(TRY IT): Output every line of the entries from the line containing "K66→Q with target V20 and Y92." through the last, exactly, with no other content.

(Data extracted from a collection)
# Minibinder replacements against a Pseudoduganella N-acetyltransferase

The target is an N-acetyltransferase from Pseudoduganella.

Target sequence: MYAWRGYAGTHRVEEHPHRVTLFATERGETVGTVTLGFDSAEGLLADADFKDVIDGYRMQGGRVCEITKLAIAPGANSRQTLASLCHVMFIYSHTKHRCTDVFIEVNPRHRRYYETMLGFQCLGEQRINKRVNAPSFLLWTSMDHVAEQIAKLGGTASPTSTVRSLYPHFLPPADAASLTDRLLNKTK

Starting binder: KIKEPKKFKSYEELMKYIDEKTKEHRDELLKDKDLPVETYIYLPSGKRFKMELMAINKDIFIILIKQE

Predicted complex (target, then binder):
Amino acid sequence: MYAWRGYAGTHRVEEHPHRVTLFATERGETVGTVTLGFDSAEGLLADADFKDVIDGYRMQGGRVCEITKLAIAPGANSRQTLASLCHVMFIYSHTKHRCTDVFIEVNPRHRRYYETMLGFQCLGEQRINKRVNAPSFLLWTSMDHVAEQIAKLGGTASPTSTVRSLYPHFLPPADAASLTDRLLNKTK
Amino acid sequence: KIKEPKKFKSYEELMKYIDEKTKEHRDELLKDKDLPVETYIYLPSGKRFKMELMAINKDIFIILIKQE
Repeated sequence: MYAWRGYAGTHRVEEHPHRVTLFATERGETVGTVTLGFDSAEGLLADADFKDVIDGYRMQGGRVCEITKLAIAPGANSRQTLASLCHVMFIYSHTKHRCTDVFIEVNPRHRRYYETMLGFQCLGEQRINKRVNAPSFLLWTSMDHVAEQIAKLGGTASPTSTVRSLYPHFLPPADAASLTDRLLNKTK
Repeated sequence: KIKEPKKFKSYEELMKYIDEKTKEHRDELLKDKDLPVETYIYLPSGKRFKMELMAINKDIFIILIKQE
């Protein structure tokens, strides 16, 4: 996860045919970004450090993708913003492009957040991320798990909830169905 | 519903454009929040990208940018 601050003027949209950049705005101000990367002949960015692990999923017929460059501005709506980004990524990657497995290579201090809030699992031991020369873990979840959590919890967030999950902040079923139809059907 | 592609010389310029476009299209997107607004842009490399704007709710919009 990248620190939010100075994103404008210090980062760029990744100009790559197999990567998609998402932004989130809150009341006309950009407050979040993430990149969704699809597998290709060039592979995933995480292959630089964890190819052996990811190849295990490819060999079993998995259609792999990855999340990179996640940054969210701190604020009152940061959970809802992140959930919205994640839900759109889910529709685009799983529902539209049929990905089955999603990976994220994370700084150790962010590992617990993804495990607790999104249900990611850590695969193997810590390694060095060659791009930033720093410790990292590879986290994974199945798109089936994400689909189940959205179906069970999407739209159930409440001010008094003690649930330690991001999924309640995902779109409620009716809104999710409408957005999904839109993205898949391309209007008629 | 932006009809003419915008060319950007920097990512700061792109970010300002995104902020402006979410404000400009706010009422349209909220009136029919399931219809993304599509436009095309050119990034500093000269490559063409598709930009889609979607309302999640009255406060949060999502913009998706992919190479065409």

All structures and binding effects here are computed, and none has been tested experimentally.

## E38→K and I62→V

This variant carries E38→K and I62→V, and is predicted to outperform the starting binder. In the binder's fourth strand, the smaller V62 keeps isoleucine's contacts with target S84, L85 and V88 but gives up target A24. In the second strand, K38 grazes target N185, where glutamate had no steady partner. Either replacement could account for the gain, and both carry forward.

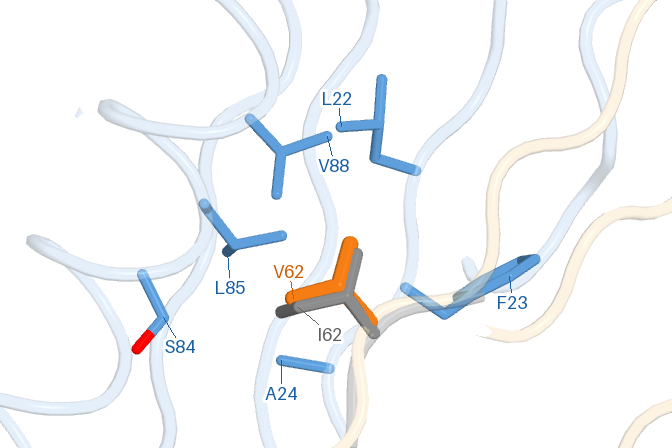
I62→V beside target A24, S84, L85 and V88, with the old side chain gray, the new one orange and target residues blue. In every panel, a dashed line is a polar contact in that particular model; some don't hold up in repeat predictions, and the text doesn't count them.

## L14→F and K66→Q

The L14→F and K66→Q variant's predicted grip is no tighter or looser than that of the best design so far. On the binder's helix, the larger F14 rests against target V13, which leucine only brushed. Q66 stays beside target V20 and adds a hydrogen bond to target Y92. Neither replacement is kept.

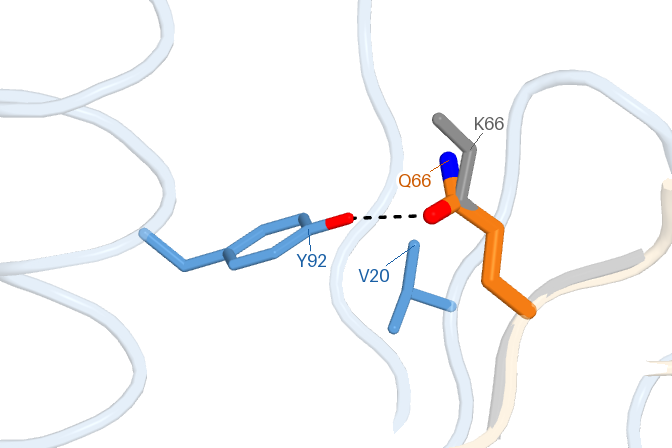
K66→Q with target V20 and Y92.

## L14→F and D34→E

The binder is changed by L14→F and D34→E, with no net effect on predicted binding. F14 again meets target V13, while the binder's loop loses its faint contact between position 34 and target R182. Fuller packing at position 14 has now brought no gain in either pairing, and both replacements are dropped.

(RESULT FOR THIS TASK):
K66→Q with target V20 and Y92.

## L14→F and D34→E

The binder is changed by L14→F and D34→E, with no net effect on predicted binding. F14 again meets target V13, while the binder's loop loses its faint contact between position 34 and target R182. Fuller packing at position 14 has now brought no gain in either pairing, and both replacements are dropped.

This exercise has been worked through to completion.